**Exercise directions:**
If a line in the entries below contains "touches", copy it.

* * * * * * * * *

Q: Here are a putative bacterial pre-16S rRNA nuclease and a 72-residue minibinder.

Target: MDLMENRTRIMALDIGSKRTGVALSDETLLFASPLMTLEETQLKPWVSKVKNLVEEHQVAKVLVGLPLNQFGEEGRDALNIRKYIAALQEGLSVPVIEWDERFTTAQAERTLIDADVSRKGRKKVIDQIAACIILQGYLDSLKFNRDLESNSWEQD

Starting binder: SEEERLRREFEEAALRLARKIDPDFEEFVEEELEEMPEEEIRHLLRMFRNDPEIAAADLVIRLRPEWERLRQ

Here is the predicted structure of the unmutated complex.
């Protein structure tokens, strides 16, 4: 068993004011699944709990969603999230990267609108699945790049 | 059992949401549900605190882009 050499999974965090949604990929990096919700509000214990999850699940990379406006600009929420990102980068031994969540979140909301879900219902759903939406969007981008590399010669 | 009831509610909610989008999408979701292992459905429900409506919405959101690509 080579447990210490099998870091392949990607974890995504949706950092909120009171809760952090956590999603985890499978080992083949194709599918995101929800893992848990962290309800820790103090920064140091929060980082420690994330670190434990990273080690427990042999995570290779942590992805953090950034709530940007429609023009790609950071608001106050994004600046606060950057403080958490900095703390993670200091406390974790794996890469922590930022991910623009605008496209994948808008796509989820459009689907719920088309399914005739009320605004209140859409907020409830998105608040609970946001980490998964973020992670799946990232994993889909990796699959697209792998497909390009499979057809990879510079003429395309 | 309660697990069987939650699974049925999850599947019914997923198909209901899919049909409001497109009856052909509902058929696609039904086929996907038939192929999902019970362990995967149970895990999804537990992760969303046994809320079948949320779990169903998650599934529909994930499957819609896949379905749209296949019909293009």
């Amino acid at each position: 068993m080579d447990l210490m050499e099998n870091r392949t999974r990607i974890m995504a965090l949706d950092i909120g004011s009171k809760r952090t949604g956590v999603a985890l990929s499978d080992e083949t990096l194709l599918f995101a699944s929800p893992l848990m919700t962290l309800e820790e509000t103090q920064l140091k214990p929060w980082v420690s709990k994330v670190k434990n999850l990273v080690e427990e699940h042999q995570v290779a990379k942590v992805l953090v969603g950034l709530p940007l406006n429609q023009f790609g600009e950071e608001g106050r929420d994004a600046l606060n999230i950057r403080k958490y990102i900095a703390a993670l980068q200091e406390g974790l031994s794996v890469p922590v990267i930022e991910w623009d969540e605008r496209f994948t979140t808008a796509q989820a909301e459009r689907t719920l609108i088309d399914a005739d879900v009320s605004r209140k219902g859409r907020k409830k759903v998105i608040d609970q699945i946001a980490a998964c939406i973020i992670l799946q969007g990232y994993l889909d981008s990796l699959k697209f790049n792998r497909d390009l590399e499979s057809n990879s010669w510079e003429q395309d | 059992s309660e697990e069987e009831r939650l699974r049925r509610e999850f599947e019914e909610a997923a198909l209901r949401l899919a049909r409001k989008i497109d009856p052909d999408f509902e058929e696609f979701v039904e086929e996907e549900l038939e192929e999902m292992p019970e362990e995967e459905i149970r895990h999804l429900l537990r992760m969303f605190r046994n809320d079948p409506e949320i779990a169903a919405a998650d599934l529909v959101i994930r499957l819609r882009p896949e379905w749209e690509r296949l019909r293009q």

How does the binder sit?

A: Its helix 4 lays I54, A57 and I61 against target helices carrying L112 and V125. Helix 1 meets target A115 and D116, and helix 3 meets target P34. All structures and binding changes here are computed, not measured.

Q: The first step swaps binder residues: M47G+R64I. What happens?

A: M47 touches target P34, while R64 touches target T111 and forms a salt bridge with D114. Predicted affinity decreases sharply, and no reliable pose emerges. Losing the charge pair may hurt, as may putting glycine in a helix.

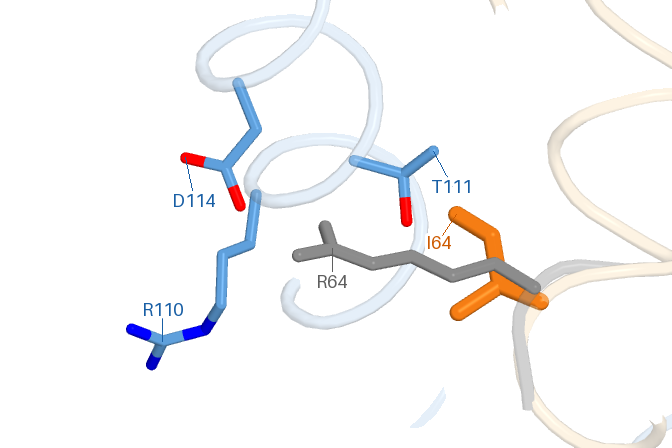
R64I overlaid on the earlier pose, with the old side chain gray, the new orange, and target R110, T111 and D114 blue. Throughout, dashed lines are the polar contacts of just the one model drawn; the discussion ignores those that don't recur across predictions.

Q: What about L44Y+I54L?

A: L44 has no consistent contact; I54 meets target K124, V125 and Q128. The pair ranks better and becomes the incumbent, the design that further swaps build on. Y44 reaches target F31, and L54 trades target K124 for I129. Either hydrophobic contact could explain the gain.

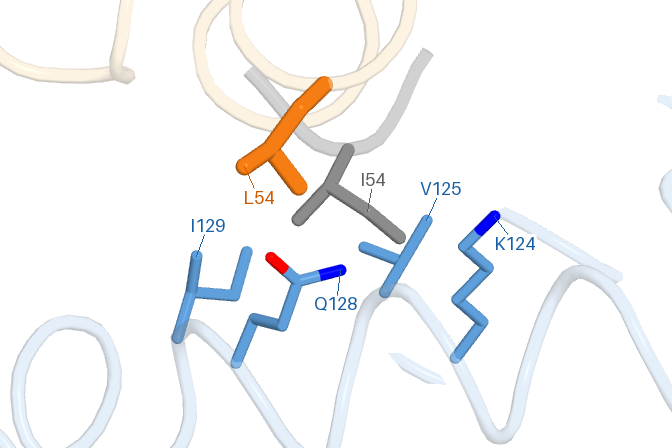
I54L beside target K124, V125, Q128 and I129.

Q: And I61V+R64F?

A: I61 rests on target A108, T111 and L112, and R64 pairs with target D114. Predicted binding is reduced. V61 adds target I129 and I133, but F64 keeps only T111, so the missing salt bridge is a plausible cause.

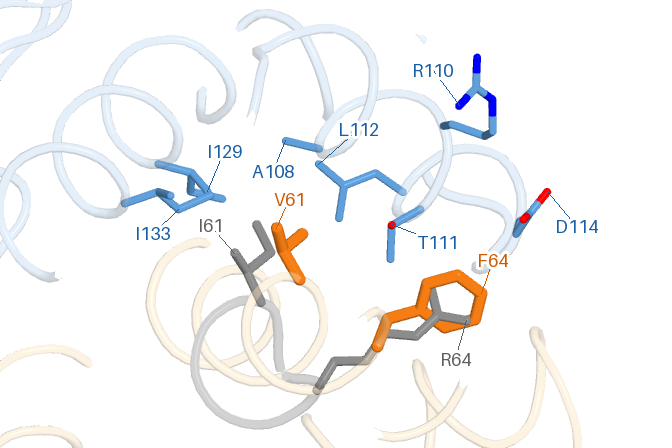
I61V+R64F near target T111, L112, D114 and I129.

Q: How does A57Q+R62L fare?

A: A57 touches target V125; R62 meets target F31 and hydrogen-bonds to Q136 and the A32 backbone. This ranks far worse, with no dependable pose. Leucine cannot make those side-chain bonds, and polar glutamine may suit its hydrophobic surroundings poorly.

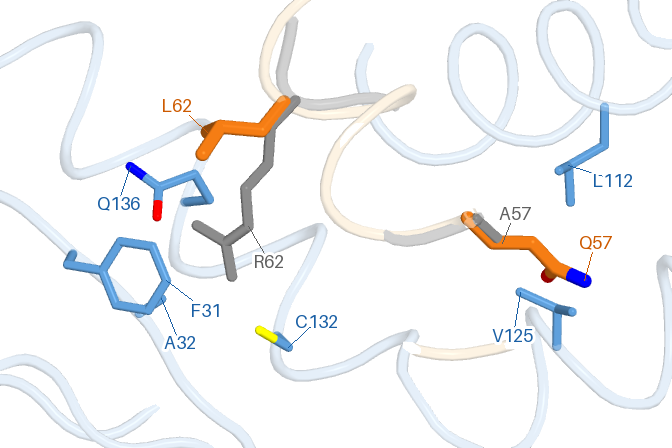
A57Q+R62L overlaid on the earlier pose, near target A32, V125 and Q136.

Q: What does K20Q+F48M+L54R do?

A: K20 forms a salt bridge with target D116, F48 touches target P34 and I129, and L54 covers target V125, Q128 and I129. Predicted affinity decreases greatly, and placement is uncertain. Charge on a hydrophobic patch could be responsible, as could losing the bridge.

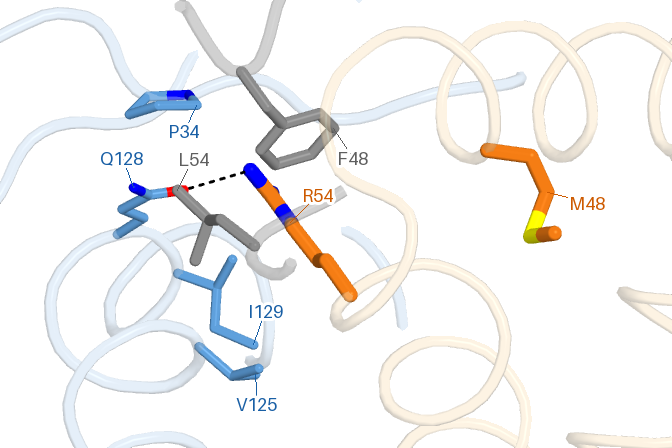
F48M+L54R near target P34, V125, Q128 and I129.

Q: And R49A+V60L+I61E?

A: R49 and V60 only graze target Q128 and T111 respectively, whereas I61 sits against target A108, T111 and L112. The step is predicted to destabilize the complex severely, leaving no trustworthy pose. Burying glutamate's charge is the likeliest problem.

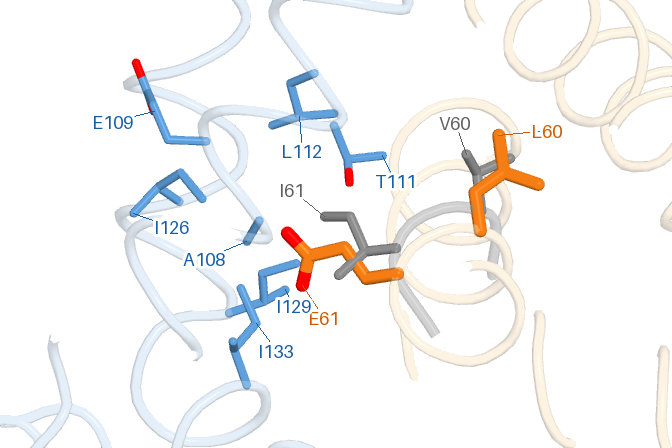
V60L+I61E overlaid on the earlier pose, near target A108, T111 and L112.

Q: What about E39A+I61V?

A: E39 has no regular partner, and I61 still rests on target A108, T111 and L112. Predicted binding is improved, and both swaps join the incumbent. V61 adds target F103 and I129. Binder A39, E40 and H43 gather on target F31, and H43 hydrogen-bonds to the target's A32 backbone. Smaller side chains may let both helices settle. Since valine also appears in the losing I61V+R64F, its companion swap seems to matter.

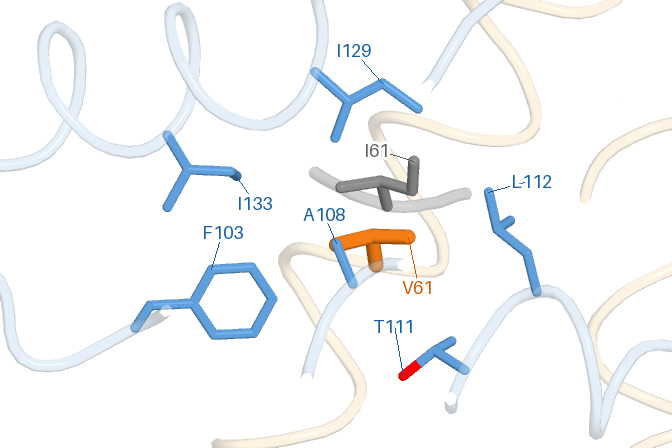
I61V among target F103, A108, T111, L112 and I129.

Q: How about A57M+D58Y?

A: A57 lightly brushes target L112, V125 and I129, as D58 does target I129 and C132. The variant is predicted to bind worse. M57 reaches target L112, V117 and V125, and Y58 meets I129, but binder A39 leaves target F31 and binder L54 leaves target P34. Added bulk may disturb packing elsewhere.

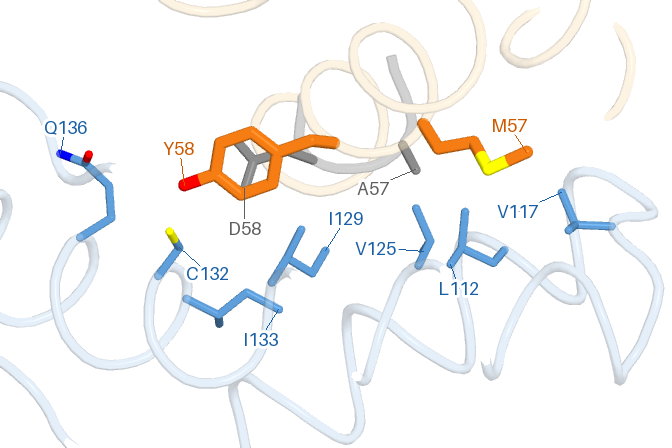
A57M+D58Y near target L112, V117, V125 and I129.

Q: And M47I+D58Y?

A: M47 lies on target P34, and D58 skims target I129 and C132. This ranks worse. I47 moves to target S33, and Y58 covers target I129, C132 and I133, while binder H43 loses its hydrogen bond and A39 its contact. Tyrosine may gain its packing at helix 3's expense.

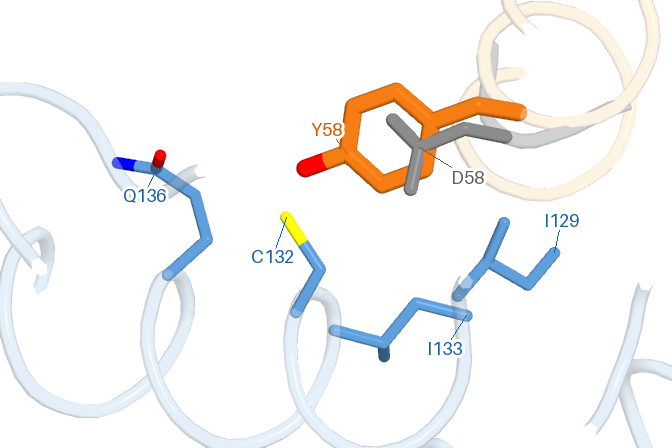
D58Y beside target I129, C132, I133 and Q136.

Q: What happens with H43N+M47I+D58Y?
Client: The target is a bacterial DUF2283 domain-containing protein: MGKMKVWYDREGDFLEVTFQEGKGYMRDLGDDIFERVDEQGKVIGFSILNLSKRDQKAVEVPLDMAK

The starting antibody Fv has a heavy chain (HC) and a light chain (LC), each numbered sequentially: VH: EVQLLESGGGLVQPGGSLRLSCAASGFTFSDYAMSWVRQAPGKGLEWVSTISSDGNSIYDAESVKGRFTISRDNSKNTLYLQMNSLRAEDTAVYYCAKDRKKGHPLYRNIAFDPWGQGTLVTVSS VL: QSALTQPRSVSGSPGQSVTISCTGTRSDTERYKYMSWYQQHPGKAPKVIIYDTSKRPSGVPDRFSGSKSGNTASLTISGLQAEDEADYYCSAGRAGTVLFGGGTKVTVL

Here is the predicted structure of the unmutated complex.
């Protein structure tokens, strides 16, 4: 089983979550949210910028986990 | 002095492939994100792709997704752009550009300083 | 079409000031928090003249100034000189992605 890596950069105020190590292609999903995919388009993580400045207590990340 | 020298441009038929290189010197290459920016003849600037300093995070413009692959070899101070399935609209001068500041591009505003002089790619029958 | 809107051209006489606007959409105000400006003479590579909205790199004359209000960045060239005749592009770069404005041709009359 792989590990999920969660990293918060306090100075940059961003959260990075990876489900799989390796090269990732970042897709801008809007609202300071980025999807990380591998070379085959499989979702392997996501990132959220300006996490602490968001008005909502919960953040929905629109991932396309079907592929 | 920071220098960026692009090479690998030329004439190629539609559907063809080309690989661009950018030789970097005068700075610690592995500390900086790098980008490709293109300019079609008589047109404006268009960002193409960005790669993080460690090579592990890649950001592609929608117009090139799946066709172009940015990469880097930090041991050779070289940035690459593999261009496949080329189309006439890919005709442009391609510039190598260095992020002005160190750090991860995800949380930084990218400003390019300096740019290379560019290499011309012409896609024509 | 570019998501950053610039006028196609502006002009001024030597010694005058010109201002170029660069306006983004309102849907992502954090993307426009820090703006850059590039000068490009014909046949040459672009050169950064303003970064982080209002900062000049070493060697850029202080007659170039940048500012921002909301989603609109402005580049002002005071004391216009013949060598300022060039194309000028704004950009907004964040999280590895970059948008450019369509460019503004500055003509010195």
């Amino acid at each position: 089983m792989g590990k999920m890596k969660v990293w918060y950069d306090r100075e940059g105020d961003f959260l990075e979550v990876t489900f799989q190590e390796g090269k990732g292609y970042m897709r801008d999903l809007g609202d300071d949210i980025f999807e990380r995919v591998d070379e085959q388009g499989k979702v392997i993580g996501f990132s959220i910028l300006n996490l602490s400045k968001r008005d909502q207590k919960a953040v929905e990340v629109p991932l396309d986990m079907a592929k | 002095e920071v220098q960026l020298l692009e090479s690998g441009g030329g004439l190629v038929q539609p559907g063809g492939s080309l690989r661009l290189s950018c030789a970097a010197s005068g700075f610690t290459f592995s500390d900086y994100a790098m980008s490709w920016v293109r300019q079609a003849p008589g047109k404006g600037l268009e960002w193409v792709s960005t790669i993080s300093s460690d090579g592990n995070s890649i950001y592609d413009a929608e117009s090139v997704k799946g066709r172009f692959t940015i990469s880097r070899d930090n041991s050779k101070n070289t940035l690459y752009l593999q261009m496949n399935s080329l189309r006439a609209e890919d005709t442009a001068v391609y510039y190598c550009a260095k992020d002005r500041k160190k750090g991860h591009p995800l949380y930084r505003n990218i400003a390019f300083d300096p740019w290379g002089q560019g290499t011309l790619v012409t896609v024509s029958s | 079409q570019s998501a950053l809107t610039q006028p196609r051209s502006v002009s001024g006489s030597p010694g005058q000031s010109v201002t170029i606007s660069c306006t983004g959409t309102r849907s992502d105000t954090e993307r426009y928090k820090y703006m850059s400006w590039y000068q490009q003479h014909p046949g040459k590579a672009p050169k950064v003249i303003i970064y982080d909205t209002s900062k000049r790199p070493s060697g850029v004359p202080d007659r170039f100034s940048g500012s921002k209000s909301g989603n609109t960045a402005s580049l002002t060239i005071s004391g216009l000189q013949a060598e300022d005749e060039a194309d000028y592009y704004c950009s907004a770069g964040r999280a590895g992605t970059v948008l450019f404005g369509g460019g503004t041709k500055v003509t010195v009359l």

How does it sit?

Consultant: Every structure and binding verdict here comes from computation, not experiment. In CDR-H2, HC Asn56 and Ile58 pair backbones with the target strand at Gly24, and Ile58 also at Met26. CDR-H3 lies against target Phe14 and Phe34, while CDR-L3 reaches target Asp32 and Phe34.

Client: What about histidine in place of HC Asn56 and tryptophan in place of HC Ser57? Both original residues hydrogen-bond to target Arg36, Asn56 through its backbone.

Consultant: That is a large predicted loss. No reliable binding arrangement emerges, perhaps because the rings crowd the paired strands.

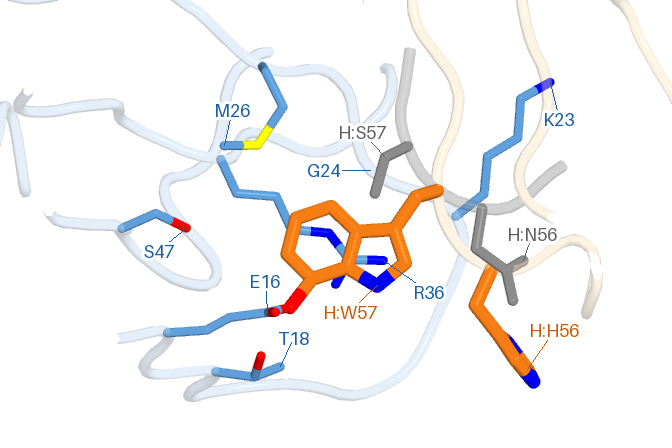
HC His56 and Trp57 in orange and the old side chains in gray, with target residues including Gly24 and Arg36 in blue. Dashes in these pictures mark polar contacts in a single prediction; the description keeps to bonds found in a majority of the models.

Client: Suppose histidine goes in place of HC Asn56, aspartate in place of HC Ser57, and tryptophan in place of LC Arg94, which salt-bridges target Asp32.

* * * * * * * * *

**Solution to this exercise:**
A: M47 touches target P34, while R64 touches target T111 and forms a salt bridge with D114. Predicted affinity decreases sharply, and no reliable pose emerges. Losing the charge pair may hurt, as may putting glycine in a helix.
A: A57 touches target V125; R62 meets target F31 and hydrogen-bonds to Q136 and the A32 backbone. This ranks far worse, with no dependable pose. Leucine cannot make those side-chain bonds, and polar glutamine may suit its hydrophobic surroundings poorly.
A: K20 forms a salt bridge with target D116, F48 touches target P34 and I129, and L54 covers target V125, Q128 and I129. Predicted affinity decreases greatly, and placement is uncertain. Charge on a hydrophobic patch could be responsible, as could losing the bridge.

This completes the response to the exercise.